As for investment vehicles, Mehta opted for the pyramid structure of asset allocation where less risky assets form the base of the pyramid, while riskier assets make up the top level. Broadly, Mehta suggested stability-driven investment vehicles, which the investor understands. For instance, when it comes to debt investments, Mehta advised opting for government-issued fixed income securities such as treasury bills, which have lesser credit risk as compared to other debt instruments.
Investing in US equities
Azeez pointed out how this might also be the right time to invest in US equities as they are undervalued at the moment and the dollar value appreciation is attractive, with the dollar showing a continuous cycle of strengthening against the rupee, with the overarching focus being on diversification and not on chasing eye-popping returns by investing in high-risk assets like the highly volatile NASDAQ ETF (exchange traded fund). The critical thing to keep in mind is entering a bearish US equity market that is underperforming so that gains can be realised when the market corrects.
The role of Bharat investors
Both Azeez and Mehta agreed that the ‘Bharat’ investor or the average retail investor will play a critical role in the Indian capital markets going forward. As awareness about financial markets and products has exploded through dedicated investor education programmes, retail participation has also ballooned in tandem.
“So, that’s why you see 10 years back, the systematic investment plan (SIP) number per month was about Rs 600 crores. Today, you see, it is Rs 13,600 crores, which is a massive increase. Of course, that’s a very long period. Even if you see April this financial year, you are looking at Rs 11,900 increasing to Rs 13,600, and we predict the monthly SIP to further increase to Rs 25,000 crore”, said Azeez.
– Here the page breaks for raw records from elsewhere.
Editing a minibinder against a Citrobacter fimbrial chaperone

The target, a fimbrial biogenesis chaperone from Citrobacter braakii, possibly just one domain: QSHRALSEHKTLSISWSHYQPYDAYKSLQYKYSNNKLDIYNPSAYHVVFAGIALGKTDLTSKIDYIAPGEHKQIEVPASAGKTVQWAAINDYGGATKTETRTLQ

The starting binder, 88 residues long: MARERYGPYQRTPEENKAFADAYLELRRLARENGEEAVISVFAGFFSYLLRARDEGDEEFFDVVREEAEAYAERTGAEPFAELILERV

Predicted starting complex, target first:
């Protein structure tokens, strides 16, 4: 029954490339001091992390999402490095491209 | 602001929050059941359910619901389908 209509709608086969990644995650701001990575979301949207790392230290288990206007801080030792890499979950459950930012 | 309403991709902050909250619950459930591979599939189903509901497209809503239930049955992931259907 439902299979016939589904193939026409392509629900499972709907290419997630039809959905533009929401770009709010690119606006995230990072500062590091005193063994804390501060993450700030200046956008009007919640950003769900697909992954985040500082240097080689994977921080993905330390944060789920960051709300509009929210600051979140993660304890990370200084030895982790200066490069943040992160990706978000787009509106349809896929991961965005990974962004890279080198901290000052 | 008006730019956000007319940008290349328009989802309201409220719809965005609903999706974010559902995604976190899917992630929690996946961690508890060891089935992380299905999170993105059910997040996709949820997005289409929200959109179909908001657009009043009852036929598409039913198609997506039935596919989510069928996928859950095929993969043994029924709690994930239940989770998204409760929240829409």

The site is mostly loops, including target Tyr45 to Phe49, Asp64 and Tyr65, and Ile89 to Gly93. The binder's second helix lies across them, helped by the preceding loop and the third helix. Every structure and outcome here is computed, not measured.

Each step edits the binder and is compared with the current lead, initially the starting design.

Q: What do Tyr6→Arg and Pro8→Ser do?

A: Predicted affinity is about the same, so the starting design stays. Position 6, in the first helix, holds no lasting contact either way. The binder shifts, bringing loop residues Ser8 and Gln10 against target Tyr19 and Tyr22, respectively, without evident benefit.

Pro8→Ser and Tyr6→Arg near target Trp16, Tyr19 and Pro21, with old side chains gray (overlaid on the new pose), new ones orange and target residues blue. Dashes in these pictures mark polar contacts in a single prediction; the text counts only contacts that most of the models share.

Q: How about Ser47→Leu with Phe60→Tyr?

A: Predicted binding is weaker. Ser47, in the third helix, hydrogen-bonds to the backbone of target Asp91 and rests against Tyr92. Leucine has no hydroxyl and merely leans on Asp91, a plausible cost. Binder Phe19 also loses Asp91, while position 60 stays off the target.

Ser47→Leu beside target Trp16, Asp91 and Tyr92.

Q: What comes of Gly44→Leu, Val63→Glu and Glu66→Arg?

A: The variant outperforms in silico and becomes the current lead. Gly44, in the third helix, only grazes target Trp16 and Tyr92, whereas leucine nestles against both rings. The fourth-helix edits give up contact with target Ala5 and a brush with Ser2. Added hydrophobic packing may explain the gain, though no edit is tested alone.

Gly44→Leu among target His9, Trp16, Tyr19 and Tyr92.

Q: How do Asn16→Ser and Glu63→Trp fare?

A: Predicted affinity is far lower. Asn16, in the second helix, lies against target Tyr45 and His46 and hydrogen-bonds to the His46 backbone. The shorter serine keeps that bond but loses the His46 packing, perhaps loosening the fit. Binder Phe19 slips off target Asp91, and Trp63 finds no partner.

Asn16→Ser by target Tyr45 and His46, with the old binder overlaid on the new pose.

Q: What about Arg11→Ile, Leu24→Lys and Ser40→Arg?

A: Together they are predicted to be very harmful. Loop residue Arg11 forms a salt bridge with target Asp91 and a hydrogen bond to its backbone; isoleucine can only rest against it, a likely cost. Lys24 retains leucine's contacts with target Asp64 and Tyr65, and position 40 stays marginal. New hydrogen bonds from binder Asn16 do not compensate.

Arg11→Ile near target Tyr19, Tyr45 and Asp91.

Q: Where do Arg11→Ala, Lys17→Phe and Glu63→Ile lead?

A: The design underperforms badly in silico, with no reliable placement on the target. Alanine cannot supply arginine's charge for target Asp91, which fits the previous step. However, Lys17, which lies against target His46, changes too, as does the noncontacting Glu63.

And the scope is enormous for the continued growth of the Indian equity markets fuelled by a burgeoning middle class. “So, overall, we think that we are just getting started with India as a whole and as an Indian investor owns just about 6-7% of Indian equities versus mature markets like the US with a 40-50% retail participation in their capital markets. So, we have a long way to go as India keeps growing in opportunities”, summed up Mehta.